Bien plus : lorsqu’Il mourait sur la croix, Il n’avait alors non plus aucune garantie, car Ses disciples se sont révélés absolument non préparés à Sa mort, tout comme, d’ailleurs, à Sa résurrection. Il est mort non pour Ses disciples et Ses partisans, mais pour ceux qui pouvaient seulement encore devenir Ses disciples et Ses partisans. Non pour des justes réels, mais pour des justes potentiels qui, à l’heure de Sa mort, étaient encore pécheurs. De telles relations, fondées sur une croissance spirituelle ultérieure, sont toujours une sorte d’avance. Et Dieu est prêt à nous accorder cette avance. Il attend que nous la justifiions.

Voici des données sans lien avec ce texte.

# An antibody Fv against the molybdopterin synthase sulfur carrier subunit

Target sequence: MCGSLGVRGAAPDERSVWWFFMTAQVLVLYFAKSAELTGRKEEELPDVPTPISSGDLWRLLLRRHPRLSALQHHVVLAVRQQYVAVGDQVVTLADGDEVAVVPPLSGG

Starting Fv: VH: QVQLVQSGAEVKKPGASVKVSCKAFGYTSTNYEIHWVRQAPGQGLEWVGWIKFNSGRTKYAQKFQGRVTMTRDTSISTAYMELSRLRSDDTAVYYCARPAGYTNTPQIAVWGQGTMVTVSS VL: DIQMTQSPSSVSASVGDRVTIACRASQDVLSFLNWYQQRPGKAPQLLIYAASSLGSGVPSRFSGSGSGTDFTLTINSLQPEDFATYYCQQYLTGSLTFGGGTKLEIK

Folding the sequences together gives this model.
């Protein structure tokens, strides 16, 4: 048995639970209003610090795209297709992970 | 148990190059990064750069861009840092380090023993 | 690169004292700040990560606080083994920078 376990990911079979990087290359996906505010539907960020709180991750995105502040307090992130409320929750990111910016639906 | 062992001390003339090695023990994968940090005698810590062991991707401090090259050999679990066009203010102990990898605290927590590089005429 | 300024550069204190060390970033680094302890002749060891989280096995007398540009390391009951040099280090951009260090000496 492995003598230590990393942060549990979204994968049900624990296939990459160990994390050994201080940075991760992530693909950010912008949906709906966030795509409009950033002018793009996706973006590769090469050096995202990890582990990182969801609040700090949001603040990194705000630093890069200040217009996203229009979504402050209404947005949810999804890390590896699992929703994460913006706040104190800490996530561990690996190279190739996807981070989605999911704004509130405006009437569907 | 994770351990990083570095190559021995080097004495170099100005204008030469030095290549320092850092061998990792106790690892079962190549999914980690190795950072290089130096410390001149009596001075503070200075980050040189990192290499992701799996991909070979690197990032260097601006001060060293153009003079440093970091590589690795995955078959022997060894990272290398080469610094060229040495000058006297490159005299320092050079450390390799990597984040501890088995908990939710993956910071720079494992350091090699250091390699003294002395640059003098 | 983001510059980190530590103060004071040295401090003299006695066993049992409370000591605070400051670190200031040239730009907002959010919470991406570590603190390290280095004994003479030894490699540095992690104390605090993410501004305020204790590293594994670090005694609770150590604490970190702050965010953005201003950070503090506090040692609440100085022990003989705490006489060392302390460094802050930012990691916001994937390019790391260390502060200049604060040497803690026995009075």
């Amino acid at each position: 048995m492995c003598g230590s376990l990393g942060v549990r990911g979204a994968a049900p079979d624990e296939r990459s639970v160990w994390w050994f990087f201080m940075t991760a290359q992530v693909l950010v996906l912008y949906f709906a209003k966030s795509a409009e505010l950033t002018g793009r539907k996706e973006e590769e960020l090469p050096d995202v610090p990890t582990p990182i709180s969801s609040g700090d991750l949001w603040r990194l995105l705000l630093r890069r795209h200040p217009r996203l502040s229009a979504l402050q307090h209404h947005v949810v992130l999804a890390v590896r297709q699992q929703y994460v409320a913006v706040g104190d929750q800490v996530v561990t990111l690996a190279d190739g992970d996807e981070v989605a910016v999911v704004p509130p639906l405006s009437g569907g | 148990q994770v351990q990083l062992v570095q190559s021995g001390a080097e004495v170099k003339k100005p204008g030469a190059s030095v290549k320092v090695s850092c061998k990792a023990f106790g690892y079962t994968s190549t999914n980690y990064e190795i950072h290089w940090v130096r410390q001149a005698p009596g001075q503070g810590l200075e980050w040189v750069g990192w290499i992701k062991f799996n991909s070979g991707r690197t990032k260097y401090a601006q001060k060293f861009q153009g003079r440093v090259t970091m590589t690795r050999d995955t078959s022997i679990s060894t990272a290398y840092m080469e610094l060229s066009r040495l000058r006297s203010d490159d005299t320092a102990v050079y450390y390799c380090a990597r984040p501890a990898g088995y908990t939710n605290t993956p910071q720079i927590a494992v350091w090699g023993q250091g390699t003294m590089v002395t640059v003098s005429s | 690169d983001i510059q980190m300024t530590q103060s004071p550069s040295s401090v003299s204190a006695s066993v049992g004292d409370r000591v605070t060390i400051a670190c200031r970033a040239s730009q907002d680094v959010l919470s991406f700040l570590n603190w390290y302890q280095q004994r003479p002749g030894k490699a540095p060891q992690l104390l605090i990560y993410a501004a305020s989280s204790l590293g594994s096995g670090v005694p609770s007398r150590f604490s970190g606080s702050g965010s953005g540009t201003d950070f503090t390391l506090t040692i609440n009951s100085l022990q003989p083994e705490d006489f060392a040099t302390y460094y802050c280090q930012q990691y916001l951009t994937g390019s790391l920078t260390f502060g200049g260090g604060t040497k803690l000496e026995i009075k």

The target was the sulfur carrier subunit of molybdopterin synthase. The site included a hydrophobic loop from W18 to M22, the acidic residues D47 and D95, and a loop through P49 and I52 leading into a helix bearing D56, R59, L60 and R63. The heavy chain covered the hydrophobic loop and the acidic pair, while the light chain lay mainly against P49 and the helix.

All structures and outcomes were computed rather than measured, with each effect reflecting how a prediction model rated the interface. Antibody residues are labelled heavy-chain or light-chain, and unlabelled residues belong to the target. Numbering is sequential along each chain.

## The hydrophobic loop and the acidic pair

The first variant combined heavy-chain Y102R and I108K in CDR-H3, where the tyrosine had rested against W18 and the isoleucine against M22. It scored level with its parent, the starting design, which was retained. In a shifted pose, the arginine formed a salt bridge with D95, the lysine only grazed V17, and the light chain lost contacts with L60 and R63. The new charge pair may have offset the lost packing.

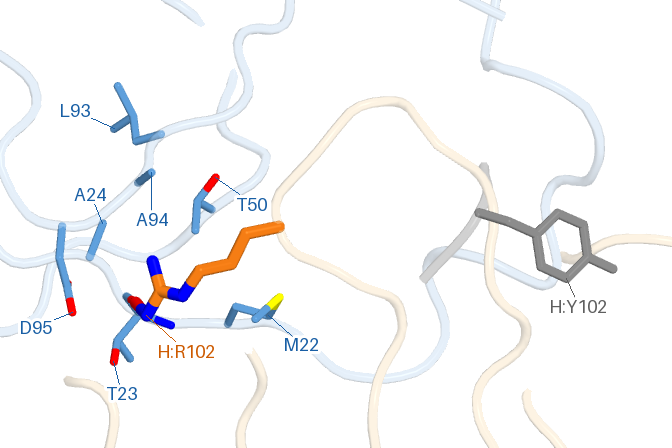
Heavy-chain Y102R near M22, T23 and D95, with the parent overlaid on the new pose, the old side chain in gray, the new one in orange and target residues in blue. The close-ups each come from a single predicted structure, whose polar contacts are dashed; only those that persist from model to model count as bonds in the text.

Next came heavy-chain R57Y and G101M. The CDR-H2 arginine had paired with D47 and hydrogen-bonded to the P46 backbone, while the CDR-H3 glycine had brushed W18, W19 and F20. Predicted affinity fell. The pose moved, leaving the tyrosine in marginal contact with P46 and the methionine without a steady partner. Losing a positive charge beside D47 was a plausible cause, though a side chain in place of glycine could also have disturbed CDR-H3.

Mais on ne peut la justifier qu’à deux conditions : l’avance doit d’abord être acceptée, puis utilisée selon sa destination, et non gaspillée en vain.

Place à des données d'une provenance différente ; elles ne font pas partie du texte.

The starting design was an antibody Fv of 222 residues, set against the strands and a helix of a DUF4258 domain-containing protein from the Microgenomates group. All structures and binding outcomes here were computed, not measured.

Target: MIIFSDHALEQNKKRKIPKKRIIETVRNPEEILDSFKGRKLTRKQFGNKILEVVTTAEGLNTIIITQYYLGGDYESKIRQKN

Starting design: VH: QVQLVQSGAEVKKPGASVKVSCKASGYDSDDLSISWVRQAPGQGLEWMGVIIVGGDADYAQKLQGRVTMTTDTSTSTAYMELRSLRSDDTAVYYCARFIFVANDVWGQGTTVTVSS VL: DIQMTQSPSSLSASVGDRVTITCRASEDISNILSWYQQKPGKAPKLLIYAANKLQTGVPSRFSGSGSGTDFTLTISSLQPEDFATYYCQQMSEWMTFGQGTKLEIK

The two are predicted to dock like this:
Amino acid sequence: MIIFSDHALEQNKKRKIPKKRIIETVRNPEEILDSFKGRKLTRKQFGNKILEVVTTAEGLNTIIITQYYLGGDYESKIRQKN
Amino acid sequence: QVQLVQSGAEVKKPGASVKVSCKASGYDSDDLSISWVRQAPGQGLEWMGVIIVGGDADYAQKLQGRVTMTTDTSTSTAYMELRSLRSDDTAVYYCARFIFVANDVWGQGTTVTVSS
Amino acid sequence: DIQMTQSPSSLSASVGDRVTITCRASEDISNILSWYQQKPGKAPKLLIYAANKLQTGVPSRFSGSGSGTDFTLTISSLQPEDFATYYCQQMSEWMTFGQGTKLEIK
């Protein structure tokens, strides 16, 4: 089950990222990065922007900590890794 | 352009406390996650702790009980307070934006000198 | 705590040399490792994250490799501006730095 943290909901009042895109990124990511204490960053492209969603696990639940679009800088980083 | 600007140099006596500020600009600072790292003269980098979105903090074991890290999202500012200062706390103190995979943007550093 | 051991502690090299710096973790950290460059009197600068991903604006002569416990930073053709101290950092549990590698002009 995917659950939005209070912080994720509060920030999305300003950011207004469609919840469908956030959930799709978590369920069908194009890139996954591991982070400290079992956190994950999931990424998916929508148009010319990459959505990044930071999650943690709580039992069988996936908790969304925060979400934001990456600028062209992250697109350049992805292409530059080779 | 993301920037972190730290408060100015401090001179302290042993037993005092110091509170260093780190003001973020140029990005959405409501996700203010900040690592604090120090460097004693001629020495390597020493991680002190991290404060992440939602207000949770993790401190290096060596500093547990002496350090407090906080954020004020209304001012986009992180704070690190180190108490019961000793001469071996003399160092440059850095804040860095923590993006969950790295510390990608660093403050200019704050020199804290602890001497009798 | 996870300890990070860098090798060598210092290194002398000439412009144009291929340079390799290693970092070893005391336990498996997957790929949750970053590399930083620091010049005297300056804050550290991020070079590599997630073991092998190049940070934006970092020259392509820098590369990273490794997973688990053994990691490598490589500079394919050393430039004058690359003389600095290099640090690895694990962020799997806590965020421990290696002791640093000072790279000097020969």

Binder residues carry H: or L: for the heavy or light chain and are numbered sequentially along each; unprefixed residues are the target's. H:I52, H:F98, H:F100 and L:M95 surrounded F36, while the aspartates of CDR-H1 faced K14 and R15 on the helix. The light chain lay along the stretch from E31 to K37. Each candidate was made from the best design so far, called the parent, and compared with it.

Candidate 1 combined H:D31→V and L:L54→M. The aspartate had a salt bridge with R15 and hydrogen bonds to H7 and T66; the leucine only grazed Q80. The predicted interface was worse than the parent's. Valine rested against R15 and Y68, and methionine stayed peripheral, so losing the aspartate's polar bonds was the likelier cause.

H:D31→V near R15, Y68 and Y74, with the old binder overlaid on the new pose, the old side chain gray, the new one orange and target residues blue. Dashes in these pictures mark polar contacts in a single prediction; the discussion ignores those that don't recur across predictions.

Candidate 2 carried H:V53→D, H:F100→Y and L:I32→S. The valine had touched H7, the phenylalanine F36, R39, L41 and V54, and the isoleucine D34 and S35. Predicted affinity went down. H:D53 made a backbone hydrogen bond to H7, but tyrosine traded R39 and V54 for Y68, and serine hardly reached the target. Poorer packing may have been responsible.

C’est en pensant à la première condition que Paul dit que Dieu nous accueille dans le Christ et avec Lui, ne serait-ce que parce qu’Il envoie spécialement le Christ à notre recherche, afin de nous sauver de la perdition tels que nous sommes. Et tels que nous sommes, Dieu le sait évidemment parfaitement. Si le Messie, accomplissant la volonté de Dieu, est prêt même à mourir pour nous, tels que nous sommes, alors maintenant que nous L’avons accueilli et que nous nous sommes confiés à Lui, Il ne nous abandonnera certainement pas : sinon Son propre chemin terrestre et Sa mort perdraient tout sens. Mais ce n’est qu’un côté de la question.
L’autre consiste en ceci : suivre le Messie signifie changer. Il nous a appelés à Sa suite tels que nous sommes et nous a donné la possibilité d’une vie nouvelle. Mais si nous restons tels que nous sommes, notre vie nouvelle cessera très vite d’être nouvelle, devenant semblable à celle d’autrefois. Pour que cela n’arrive pas, il faut changer intérieurement. Utiliser l’avance donnée par Dieu. La vie du chrétien n’est ni une attente passive du salut ni une activité religieuse, mais un chemin spirituel.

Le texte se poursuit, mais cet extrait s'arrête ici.